§ Required work: In the entries that follow, which lines hold the string "blue"? List them.

§ Information shown:

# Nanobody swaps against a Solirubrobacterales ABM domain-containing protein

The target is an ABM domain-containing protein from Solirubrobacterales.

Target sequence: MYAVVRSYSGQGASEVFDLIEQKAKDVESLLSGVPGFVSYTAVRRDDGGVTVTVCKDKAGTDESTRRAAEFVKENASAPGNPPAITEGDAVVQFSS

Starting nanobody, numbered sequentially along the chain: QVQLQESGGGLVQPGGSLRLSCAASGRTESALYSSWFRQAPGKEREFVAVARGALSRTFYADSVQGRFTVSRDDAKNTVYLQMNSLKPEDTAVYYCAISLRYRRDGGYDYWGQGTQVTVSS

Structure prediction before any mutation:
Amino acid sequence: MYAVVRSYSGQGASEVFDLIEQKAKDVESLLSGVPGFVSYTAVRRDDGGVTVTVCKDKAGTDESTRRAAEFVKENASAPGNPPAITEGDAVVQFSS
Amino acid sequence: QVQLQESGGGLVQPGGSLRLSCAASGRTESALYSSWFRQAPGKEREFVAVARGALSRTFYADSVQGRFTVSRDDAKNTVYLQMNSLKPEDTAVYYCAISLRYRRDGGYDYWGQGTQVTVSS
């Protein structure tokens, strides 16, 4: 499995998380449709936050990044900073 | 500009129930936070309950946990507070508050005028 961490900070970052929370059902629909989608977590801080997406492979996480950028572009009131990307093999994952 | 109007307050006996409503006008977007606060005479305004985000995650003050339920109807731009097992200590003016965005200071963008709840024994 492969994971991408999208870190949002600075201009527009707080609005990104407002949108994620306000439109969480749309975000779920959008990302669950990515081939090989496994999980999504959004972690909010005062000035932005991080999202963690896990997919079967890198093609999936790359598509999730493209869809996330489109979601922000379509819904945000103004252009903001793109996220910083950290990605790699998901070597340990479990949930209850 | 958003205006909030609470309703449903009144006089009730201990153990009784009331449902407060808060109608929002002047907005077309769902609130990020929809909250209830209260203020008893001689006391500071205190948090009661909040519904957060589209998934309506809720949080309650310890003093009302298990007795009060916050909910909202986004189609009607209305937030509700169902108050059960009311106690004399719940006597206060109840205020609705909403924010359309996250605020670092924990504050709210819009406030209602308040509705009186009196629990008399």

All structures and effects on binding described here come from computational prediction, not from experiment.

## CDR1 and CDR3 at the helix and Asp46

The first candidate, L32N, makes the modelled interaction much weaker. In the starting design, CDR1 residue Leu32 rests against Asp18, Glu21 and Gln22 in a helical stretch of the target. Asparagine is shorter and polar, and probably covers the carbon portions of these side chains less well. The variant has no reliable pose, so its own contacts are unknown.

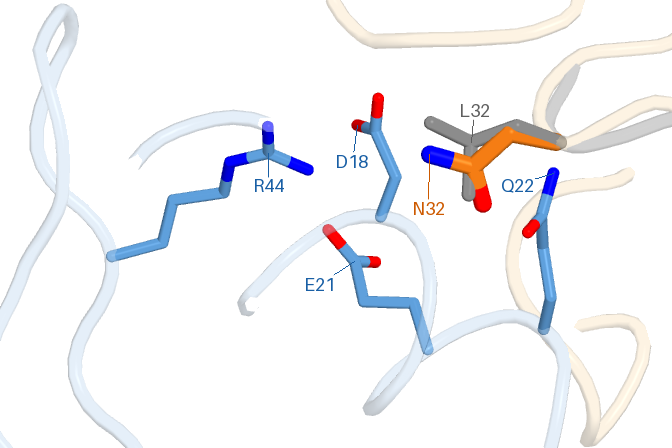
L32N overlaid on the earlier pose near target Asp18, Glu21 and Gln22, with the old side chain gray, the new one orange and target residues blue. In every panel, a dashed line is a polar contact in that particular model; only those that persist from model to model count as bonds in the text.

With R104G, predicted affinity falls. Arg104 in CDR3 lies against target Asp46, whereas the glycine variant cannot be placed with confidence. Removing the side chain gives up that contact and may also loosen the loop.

==

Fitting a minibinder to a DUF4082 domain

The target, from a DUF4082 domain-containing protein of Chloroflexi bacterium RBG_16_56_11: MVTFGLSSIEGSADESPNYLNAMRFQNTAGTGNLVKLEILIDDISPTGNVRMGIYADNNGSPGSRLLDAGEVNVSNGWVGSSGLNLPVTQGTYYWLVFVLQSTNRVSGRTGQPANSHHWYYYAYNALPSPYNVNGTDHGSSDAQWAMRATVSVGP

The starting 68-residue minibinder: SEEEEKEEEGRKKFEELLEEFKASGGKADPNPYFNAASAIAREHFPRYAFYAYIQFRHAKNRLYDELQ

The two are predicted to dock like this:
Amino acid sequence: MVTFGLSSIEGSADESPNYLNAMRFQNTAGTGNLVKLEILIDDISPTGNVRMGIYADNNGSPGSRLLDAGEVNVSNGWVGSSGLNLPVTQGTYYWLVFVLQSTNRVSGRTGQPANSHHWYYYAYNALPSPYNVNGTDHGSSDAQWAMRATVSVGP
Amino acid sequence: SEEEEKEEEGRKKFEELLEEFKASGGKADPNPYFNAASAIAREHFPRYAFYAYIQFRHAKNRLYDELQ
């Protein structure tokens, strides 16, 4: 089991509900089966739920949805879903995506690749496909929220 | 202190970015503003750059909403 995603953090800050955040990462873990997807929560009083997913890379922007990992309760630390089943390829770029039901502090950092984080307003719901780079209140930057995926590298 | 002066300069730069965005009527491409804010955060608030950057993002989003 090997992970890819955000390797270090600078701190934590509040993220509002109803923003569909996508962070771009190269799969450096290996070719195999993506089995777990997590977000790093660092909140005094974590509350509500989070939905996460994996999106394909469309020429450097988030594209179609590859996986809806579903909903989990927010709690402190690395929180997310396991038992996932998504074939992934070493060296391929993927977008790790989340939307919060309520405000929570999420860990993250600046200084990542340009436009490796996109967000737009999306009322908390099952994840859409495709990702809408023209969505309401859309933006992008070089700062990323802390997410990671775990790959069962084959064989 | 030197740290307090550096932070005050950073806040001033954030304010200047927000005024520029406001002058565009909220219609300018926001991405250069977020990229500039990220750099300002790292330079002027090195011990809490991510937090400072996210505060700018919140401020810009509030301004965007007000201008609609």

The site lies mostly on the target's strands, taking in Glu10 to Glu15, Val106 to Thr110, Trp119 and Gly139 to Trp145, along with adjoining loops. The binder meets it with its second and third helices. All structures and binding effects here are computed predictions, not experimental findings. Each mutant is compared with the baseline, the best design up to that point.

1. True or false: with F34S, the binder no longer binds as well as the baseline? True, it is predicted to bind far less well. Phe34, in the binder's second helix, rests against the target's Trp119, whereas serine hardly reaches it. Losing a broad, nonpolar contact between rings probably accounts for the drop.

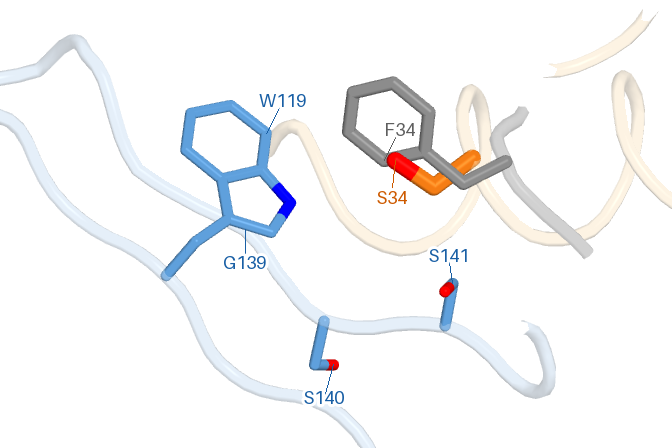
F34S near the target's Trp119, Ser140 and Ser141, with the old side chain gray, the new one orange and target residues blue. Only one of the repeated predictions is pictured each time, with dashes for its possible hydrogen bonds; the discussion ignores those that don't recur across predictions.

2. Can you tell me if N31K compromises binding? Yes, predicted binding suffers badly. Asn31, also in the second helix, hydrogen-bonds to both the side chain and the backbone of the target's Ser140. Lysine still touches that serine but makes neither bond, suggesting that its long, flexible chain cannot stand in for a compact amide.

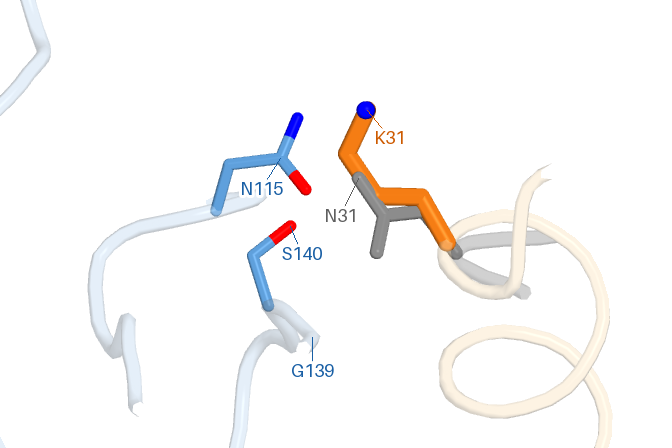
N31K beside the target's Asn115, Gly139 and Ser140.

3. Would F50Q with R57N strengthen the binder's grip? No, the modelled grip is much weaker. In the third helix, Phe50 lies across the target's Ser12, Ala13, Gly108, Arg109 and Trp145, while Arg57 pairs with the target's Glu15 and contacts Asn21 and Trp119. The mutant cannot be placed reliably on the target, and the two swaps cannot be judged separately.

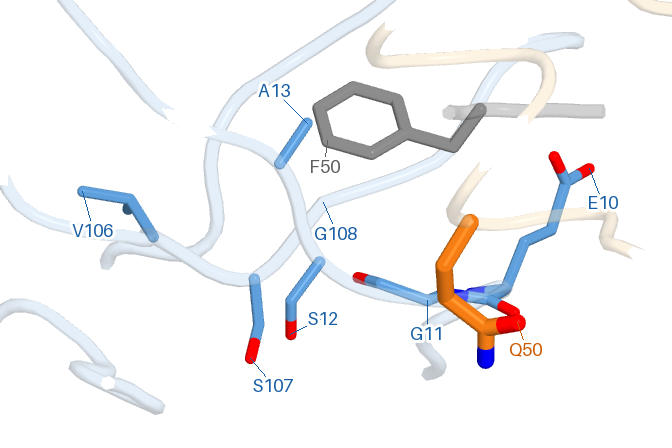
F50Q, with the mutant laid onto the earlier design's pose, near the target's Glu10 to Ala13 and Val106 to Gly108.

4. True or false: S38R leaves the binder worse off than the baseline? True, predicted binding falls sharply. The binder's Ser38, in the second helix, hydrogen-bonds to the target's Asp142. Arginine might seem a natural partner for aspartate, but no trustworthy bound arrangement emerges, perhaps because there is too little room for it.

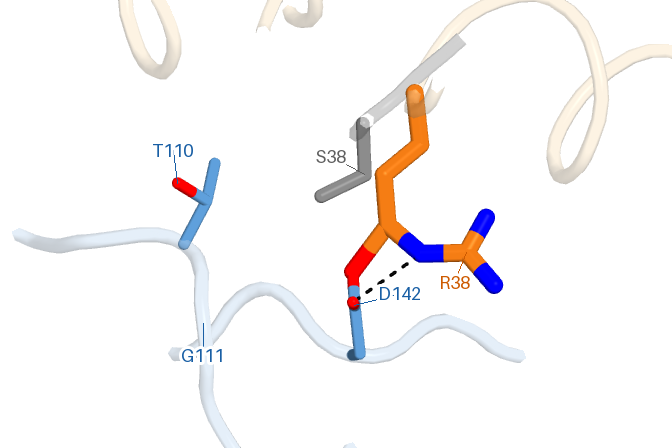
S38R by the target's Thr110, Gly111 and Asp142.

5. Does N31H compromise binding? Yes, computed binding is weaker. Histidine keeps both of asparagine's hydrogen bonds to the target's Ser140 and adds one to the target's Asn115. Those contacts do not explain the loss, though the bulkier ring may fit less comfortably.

§ Response:
L32N overlaid on the earlier pose near target Asp18, Glu21 and Gln22, with the old side chain gray, the new one orange and target residues blue. In every panel, a dashed line is a polar contact in that particular model; only those that persist from model to model count as bonds in the text.
F34S near the target's Trp119, Ser140 and Ser141, with the old side chain gray, the new one orange and target residues blue. Only one of the repeated predictions is pictured each time, with dashes for its possible hydrogen bonds; the discussion ignores those that don't recur across predictions.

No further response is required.